WHAT TO PRODUCE: Go through the material and copy each line in which the word "with" shows up.
•••
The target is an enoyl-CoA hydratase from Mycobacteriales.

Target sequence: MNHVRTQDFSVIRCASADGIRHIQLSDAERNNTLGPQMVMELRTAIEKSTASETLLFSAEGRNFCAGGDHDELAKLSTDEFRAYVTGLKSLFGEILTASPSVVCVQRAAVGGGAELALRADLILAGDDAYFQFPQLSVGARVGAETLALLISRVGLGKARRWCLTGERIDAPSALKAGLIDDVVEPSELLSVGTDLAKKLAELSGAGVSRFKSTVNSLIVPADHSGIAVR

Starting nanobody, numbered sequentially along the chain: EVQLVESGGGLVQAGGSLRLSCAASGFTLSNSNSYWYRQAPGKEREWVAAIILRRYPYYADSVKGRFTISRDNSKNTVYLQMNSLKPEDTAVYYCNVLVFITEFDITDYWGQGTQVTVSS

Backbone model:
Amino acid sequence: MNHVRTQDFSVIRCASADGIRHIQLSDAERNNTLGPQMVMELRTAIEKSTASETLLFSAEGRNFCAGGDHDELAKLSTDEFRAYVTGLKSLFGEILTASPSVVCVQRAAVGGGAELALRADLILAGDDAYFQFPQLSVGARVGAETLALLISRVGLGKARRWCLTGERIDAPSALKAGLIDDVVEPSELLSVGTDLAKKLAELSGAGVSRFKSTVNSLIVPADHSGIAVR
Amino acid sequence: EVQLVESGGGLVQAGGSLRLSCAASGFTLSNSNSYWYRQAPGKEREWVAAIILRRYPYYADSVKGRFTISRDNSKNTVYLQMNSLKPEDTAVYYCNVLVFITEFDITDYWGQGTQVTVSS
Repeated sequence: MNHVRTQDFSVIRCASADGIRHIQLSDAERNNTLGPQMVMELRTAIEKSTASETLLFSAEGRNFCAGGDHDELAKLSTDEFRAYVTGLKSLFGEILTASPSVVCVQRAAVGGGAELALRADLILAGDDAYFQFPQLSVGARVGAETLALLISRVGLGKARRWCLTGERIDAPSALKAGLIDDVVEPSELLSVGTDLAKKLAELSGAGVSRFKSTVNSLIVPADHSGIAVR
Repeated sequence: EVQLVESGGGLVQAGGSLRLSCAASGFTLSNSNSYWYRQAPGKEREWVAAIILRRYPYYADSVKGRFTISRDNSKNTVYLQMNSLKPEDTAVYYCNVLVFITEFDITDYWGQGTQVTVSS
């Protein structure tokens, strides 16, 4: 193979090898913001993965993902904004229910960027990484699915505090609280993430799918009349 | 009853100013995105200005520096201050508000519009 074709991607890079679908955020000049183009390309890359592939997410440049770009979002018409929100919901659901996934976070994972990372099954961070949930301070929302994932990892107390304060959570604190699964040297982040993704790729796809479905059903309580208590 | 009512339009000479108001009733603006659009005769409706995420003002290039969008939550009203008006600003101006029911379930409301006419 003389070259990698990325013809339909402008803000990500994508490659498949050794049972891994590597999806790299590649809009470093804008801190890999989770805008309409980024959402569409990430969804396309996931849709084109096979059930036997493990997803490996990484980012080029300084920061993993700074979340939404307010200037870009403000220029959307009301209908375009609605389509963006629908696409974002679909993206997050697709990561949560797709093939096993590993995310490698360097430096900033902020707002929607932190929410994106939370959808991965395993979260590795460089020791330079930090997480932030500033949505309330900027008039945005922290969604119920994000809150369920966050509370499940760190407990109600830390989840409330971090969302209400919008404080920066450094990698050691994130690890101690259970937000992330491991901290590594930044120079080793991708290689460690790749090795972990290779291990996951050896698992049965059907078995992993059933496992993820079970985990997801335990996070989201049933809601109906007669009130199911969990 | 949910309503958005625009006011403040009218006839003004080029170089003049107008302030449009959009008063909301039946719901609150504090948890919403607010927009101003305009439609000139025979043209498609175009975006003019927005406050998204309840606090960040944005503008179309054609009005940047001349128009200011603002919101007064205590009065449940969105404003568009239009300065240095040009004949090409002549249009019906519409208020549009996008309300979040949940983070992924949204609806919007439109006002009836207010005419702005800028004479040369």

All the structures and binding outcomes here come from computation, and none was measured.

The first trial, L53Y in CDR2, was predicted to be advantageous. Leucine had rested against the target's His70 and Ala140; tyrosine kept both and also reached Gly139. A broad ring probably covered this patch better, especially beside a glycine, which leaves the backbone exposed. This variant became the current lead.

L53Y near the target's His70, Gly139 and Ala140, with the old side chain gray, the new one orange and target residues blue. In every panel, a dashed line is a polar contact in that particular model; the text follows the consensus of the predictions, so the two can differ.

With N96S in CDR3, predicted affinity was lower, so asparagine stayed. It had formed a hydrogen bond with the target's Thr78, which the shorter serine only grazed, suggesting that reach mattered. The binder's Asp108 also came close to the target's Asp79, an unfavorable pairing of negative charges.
•••
RESPONSE AREA:
L53Y near the target's His70, Gly139 and Ala140, with the old side chain gray, the new one orange and target residues blue. In every panel, a dashed line is a polar contact in that particular model; the text follows the consensus of the predictions, so the two can differ.
With N96S in CDR3, predicted affinity was lower, so asparagine stayed. It had formed a hydrogen bond with the target's Thr78, which the shorter serine only grazed, suggesting that reach mattered. The binder's Asp108 also came close to the target's Asp79, an unfavorable pairing of negative charges.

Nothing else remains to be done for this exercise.